- PROBLEM: The copy should begin at the line containing "Valine in place of VH Ile101, with" and end with the last line below, every line exact and no picture included.

- Data records:

○ ○ ○ ○ ○ ○ ○

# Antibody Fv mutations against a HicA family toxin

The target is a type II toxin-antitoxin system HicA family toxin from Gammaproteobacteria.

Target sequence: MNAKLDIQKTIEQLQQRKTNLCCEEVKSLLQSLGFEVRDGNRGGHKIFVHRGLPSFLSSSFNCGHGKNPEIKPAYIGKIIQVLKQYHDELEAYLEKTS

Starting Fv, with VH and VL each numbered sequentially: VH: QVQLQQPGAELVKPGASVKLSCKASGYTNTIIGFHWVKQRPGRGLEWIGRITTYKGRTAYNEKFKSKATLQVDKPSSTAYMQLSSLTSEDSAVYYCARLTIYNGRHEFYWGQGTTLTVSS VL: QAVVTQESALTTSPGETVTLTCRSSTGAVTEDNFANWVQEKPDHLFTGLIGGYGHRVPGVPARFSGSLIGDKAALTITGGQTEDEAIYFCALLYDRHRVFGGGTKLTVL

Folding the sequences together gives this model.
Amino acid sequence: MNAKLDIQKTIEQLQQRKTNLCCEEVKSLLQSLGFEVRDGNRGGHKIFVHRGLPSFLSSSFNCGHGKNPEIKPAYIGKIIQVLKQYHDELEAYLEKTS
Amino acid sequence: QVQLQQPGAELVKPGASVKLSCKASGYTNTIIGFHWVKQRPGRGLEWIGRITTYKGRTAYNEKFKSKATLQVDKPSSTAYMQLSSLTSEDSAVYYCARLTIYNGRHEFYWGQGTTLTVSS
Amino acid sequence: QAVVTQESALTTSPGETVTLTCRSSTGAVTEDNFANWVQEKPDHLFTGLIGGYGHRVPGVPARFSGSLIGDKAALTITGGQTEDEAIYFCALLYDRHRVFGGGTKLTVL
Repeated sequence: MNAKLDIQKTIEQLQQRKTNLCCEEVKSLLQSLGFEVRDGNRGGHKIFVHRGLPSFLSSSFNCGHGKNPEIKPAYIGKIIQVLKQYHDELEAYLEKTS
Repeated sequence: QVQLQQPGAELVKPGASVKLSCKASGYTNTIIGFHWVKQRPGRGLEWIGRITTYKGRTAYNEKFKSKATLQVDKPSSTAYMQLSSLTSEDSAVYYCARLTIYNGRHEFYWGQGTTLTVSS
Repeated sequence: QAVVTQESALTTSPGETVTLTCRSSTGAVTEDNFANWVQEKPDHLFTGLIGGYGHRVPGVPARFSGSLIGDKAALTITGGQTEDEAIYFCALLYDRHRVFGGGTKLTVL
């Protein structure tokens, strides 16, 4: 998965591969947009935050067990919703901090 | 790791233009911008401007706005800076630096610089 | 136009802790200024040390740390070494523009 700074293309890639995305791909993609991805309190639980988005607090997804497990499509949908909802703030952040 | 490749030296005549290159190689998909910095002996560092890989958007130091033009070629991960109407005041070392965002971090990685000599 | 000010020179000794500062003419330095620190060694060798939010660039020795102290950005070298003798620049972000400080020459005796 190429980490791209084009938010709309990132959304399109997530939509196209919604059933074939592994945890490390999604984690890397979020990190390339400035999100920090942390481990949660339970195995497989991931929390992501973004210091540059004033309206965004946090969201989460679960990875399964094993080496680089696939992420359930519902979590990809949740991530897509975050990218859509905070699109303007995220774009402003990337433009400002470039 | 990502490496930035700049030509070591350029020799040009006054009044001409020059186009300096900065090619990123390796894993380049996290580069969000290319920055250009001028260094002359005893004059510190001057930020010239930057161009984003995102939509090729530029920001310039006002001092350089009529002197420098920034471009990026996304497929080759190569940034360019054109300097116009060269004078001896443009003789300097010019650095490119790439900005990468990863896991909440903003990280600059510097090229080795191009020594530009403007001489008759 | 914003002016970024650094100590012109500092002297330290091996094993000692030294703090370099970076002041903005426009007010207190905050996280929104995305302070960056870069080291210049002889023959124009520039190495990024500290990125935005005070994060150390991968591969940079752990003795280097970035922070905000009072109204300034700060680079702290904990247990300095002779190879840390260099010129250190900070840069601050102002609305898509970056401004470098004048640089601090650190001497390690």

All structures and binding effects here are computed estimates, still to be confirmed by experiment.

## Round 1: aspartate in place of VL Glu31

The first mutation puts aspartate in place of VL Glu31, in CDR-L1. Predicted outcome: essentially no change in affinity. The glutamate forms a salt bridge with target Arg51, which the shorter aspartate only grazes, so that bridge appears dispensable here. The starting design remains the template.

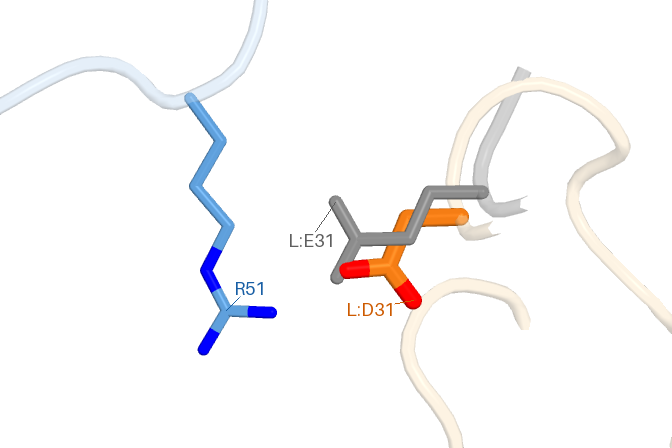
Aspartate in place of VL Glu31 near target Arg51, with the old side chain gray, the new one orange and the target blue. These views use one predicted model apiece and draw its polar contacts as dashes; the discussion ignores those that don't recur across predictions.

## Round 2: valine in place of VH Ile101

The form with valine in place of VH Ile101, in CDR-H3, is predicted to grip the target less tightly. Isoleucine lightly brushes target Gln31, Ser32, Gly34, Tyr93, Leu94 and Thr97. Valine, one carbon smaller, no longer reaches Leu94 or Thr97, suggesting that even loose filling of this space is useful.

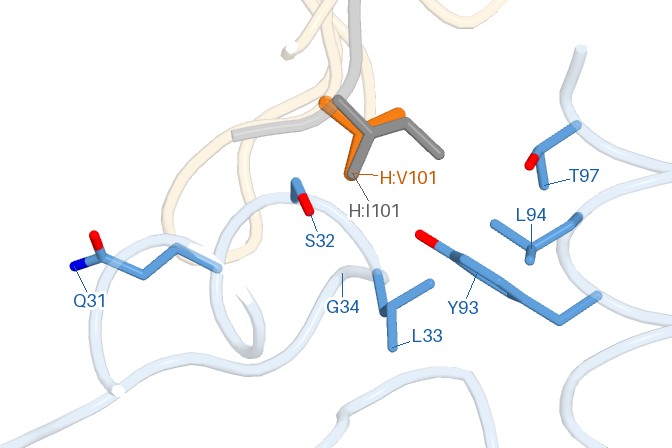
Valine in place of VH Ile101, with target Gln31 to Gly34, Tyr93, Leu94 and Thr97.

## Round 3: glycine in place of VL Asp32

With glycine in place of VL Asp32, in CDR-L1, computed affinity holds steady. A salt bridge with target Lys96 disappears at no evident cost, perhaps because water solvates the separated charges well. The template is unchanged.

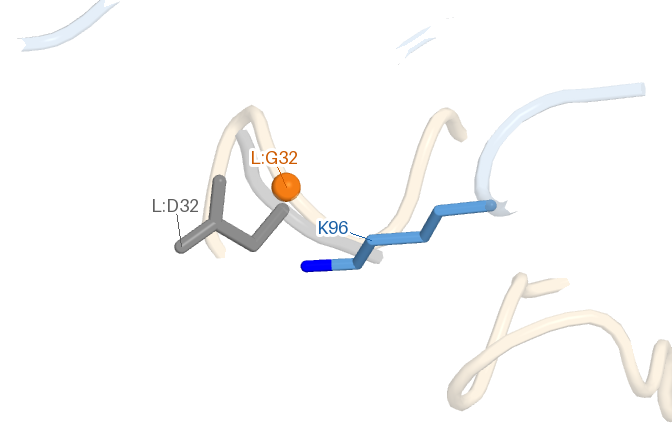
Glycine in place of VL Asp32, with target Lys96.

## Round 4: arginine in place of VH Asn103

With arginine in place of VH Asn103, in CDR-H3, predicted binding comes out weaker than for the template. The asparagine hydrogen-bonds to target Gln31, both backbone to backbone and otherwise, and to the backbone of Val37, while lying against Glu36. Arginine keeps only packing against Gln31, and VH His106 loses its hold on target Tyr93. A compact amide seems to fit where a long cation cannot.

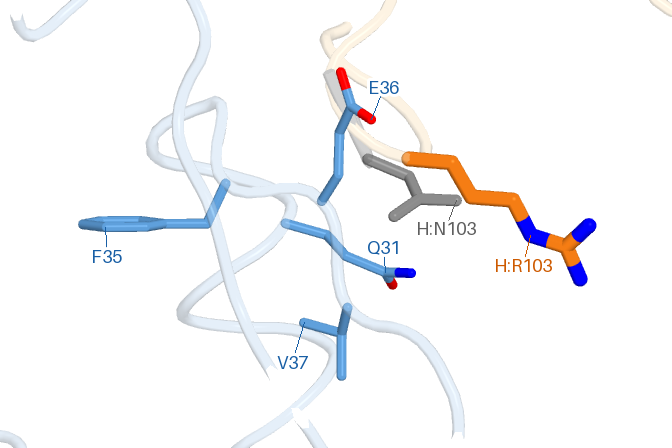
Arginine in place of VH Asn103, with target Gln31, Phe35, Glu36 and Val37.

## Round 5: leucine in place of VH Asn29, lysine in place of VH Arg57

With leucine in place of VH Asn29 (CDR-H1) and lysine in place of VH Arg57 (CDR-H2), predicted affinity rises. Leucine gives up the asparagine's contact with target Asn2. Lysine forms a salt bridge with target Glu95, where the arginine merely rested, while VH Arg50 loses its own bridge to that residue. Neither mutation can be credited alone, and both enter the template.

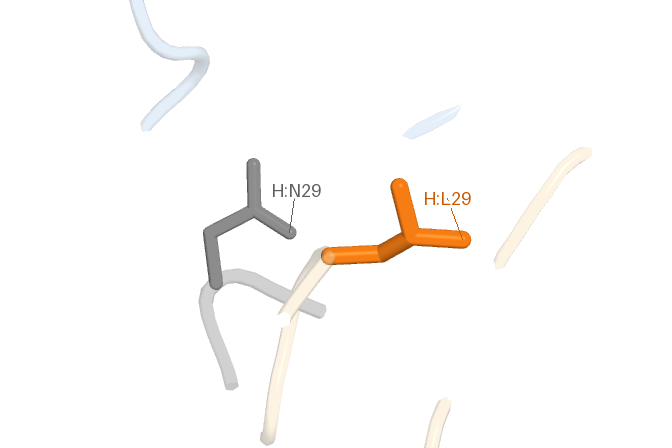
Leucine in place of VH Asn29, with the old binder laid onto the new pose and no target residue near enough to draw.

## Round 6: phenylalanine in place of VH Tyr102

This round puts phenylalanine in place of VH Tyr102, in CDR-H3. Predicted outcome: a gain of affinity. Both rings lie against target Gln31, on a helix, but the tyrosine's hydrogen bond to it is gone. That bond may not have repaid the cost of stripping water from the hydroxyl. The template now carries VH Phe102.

○ ○ ○ ○ ○ ○ ○

- TASK RESPONSE:
Valine in place of VH Ile101, with target Gln31 to Gly34, Tyr93, Leu94 and Thr97.

## Round 3: glycine in place of VL Asp32

With glycine in place of VL Asp32, in CDR-L1, computed affinity holds steady. A salt bridge with target Lys96 disappears at no evident cost, perhaps because water solvates the separated charges well. The template is unchanged.

Glycine in place of VL Asp32, with target Lys96.

## Round 4: arginine in place of VH Asn103

With arginine in place of VH Asn103, in CDR-H3, predicted binding comes out weaker than for the template. The asparagine hydrogen-bonds to target Gln31, both backbone to backbone and otherwise, and to the backbone of Val37, while lying against Glu36. Arginine keeps only packing against Gln31, and VH His106 loses its hold on target Tyr93. A compact amide seems to fit where a long cation cannot.

Arginine in place of VH Asn103, with target Gln31, Phe35, Glu36 and Val37.

## Round 5: leucine in place of VH Asn29, lysine in place of VH Arg57

With leucine in place of VH Asn29 (CDR-H1) and lysine in place of VH Arg57 (CDR-H2), predicted affinity rises. Leucine gives up the asparagine's contact with target Asn2. Lysine forms a salt bridge with target Glu95, where the arginine merely rested, while VH Arg50 loses its own bridge to that residue. Neither mutation can be credited alone, and both enter the template.

Leucine in place of VH Asn29, with the old binder laid onto the new pose and no target residue near enough to draw.

## Round 6: phenylalanine in place of VH Tyr102

This round puts phenylalanine in place of VH Tyr102, in CDR-H3. Predicted outcome: a gain of affinity. Both rings lie against target Gln31, on a helix, but the tyrosine's hydrogen bond to it is gone. That bond may not have repaid the cost of stripping water from the hydroxyl. The template now carries VH Phe102.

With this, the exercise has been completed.